Exploring the physical properties of Type II Quasar candidates at intermediate redshifts with CIGALE

P. A. C. Cunha, A. Humphrey, J. Brinchmann, A. Paulino-Afonso, L. Bisigello, M. Bolzonella, D. Vaz

First listed 2025-03-05 | Last updated 2025-03-05

Abstract

Active Galactic Nuclei (AGN) significantly influence galaxy evolution. Specific sources such as obscured AGNs, especially Type II quasars (QSO2), still remain understudied. We characterise 366 QSO2 candidates in the redshift desert (median z~1.1) identified via machine learning from SDSS/WISE photometry, analysing their spectral energy distributions (SEDs) and deriving their physical properties. Using CIGALE, we estimated star formation rate (SFR), stellar mass (M), AGN luminosity, and AGN fraction. We compared these with SPRITZ simulations and the literature, placing results in the galaxy evolution context. Our QSO2 candidates show diverse evolutionary stages. The SFR-M diagram reveals high-SFR sources above the main sequence, linking AGN activity to enhanced star formation. Quenched galaxies may indicate obscured star formation or AGN feedback. Additionally, the physical properties align with SPRITZ composite systems and AGN2, endorsing our obscured AGN classification.
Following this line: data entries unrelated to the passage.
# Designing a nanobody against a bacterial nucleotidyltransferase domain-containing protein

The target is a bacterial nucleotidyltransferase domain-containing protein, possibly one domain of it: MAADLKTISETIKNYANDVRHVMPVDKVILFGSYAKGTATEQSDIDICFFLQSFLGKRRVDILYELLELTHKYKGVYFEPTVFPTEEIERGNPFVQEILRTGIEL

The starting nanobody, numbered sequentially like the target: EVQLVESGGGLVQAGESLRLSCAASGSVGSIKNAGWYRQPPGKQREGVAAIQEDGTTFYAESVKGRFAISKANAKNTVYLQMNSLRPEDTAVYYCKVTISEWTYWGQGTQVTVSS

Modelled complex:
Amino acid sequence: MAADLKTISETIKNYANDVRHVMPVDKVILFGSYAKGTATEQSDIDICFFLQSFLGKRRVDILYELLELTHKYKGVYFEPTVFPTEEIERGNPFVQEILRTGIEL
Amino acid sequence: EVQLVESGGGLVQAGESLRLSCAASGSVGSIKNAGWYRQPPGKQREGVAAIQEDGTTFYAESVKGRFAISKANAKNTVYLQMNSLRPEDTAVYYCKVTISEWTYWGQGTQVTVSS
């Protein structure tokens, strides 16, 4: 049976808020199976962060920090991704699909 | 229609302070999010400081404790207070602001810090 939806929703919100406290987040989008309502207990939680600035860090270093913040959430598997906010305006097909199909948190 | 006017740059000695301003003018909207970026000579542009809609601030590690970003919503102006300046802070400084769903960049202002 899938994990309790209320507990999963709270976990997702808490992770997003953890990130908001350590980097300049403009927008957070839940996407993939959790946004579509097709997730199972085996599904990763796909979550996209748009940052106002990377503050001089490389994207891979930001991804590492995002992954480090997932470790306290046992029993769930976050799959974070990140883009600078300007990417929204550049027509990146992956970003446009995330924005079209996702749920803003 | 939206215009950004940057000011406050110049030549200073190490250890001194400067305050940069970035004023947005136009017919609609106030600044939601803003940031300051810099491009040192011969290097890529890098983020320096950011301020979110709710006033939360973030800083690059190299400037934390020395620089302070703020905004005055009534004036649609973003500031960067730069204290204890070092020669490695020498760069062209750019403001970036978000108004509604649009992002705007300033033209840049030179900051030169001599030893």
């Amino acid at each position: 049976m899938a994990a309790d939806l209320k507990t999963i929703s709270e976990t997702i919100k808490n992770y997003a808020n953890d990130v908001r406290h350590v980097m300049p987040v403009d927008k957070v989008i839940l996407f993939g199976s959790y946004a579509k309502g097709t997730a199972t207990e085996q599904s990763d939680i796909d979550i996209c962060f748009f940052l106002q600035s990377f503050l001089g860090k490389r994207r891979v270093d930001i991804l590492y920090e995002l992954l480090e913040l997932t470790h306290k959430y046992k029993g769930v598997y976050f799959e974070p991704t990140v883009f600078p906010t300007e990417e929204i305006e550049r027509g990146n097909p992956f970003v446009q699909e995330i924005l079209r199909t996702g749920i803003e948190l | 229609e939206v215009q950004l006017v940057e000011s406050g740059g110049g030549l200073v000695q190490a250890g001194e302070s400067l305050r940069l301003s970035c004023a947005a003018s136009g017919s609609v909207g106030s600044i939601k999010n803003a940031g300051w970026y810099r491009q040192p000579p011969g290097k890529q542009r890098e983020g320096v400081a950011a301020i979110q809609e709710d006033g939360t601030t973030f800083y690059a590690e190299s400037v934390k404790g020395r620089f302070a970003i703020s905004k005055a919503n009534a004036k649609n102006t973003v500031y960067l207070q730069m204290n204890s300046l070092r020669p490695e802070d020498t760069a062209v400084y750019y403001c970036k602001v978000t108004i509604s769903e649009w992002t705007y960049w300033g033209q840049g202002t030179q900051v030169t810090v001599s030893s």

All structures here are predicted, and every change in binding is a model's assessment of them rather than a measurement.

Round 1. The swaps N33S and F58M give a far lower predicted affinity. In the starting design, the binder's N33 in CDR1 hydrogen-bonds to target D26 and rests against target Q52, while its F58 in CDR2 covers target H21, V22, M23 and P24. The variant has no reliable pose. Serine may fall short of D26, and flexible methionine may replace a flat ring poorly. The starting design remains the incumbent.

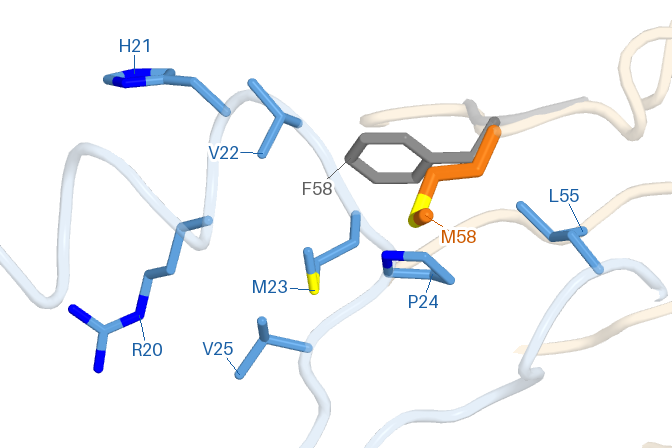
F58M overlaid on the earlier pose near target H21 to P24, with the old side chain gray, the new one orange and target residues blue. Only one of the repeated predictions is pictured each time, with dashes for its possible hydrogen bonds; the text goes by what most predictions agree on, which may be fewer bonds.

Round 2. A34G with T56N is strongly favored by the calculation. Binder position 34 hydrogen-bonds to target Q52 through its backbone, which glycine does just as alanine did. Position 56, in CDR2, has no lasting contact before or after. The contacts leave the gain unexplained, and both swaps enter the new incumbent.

This study validates machine learning for identifying AGN-host galaxies, beyond traditional colour-colour selections. Diverse candidate properties highlight this method's ability to identify complex AGN systems. This advances our understanding of AGN-driven galaxy evolution with new target selection.

Short digest

CIGALE SED fits are used to derive SFR, M*, AGN luminosity, and AGN fraction for 366 machine‑learned Type II quasar candidates in the redshift desert (median z≈1.1), then benchmarked against SPRITZ populations and literature samples. On the SFR–M* plane many candidates sit above the main sequence at their redshift, while a tail appears quenched, pointing to episodes of enhanced star formation alongside possible feedback or obscured SF. The inferred properties align with SPRITZ composite systems and AGN2, supporting their obscured‑AGN nature and validating machine‑learning selection beyond simple colour–colour cuts.

Key figures to inspect

• Figure 1 (stacked SDSS spectrum): Check narrow high‑ionization [Ne V] and [O II] visibility and Gaussian fits to verify Type II line signatures and stacking S/N across rest‑frame coverage.
• Figure 2 (frac_AGN trends): Inspect how M* and specific L_AGN/M vary with frac_AGN, and where sources cross the Leja et al. (2018) threshold—useful for identifying a high‑frac_AGN tail and typical host masses.
• Figure 3 (SFR–M* plane): Quantify the fraction above the Schreiber et al. (2015) main sequence at z≈1.1 and compare offsets against zCOSMOS AGN2 contours and the SDSS control to see the elevated‑SFR locus.
• Figure 4 (ΔSFR from MS): Compare ΔSFR distributions for the QSO2s versus Bongiorno et al. (2012) and Zakamska et al. (2003) to visualize both the starbursting and quenched tails relative to the main sequence scatter.